METHODS: One-on-one interviews were conducted with US-based parental caregivers of children (1–18 years-old, September through November 2023) with mild, severe, and profound KCNQ2-DEE phenotypes. Parents were recruited via a patient advocacy group (KCNQ2 Cures Alliance). Semi-structured interviews were audio recorded, transcribed, coded and analysed by ATLS.TI, following established qualitative research methods. Concept saturation was assessed, and 4 models were derived – one for each phenotype severity level and one overall model. The most burdensome disease aspects were discussed (rated on a 0–10 scale).
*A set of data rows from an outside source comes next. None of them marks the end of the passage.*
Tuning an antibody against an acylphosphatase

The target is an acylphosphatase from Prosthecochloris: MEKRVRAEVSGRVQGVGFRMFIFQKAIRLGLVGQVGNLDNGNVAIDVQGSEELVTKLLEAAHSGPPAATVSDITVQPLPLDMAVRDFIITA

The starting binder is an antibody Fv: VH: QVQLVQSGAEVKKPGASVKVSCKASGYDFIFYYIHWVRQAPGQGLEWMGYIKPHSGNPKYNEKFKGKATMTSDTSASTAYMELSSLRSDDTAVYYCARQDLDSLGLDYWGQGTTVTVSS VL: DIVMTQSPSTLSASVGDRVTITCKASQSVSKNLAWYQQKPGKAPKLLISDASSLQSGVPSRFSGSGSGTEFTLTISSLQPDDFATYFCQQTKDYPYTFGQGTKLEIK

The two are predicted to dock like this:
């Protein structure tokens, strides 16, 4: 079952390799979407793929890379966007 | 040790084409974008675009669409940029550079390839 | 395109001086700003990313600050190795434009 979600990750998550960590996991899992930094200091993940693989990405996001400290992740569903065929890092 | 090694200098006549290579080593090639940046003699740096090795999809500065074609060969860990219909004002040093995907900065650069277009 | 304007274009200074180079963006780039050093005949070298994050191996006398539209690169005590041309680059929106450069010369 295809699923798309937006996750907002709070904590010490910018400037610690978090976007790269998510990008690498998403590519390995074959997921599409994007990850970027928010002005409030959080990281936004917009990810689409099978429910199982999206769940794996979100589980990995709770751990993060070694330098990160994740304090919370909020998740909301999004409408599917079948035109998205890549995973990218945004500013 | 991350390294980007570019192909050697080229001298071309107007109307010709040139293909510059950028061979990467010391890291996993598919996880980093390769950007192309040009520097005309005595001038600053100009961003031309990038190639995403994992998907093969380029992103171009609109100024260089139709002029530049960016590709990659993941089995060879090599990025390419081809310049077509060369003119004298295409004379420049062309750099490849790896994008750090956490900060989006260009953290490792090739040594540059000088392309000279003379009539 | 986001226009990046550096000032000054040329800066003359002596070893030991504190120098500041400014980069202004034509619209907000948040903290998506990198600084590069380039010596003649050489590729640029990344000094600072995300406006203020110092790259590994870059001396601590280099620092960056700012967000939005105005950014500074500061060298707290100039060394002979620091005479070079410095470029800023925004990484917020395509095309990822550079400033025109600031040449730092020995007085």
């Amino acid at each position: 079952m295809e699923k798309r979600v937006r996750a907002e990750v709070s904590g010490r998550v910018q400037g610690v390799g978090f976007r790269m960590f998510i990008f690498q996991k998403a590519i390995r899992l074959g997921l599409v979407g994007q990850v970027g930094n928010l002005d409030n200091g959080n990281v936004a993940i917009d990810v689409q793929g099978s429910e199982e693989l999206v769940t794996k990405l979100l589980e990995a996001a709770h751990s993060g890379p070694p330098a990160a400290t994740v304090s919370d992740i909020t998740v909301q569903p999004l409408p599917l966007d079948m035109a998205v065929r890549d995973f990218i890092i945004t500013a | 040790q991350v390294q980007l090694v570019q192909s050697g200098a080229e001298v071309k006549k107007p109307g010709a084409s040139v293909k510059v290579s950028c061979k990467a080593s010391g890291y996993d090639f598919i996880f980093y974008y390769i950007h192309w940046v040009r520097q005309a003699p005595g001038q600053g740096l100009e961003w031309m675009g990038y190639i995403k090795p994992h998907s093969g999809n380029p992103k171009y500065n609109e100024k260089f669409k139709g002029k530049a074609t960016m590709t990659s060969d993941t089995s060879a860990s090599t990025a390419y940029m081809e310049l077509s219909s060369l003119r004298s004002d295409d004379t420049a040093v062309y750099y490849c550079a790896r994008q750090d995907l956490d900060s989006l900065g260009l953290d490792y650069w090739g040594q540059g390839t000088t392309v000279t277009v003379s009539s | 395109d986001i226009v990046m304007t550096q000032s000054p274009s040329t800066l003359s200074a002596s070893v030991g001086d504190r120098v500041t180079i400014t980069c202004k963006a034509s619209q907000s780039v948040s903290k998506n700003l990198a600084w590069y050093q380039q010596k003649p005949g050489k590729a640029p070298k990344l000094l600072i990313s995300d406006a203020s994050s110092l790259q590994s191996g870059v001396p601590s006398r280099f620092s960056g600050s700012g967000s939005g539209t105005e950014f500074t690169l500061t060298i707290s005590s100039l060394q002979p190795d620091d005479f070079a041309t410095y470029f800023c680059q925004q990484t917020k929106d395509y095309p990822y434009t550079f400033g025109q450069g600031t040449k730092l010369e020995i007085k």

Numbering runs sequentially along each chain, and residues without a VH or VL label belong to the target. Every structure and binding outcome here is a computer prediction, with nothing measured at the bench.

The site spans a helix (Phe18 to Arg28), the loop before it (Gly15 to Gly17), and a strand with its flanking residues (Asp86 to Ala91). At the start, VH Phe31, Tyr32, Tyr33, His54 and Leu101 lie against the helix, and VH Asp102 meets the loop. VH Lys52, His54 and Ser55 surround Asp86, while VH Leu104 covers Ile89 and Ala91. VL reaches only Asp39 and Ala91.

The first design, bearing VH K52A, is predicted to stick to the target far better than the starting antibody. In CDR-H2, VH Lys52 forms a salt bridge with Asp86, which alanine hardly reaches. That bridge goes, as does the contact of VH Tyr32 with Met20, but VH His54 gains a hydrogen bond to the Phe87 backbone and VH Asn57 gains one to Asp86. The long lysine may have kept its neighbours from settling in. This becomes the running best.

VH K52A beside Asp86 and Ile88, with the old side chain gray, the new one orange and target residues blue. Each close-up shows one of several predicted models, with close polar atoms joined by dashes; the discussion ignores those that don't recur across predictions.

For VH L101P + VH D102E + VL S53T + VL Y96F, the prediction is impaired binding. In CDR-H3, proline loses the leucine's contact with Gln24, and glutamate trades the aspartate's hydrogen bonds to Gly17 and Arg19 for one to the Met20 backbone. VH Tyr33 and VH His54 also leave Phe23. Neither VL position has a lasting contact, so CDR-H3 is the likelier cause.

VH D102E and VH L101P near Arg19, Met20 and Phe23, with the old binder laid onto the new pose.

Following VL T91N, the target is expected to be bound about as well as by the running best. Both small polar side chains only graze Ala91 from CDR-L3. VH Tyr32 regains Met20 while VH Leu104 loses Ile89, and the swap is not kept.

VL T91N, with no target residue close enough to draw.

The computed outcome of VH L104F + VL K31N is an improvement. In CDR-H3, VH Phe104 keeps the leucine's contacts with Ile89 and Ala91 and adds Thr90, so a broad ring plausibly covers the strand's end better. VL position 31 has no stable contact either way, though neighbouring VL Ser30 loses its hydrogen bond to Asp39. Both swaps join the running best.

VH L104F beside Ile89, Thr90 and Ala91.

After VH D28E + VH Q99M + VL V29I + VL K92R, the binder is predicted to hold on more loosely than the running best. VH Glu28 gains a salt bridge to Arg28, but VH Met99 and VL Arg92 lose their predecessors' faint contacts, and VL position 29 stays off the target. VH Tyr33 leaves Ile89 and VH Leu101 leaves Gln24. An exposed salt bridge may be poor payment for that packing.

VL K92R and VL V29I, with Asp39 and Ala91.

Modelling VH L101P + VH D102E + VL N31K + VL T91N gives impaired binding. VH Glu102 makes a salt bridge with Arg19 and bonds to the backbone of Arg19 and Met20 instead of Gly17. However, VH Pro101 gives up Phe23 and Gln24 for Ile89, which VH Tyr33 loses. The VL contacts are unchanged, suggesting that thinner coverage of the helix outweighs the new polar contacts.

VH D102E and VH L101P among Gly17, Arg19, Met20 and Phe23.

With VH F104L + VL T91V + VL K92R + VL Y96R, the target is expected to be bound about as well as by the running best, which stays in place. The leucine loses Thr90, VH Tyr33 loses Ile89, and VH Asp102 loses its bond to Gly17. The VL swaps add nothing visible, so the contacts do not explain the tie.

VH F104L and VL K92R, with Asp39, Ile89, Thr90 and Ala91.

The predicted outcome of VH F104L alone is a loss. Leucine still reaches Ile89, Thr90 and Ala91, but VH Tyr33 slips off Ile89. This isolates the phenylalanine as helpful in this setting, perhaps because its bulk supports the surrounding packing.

RESULTS: Based on interviews with 53 parents, the most common concepts reported were communication difficulties, gross and fine motor problems, and chewing/eating difficulties; each worsening with increasing phenotype severity and with age. Communication challenges was the most burdensome symptom (mean = 8.6/10, n= 47, 87% participants). Epileptic seizures were a key concern in infancy, but once adequately controlled were rated as one of the least burdensome symptoms post-infancy (mean = 5.0/10, n= 23, 43% participants)
CONCLUSION: KCNQ2-DEE is a multifactorial condition that manifests through numerous symptoms, resulting in significant impacts on the child and parent. These findings identify the outcome domains important to families and patients that could inform measurement tools and endpoint selection in future therapeutic trials.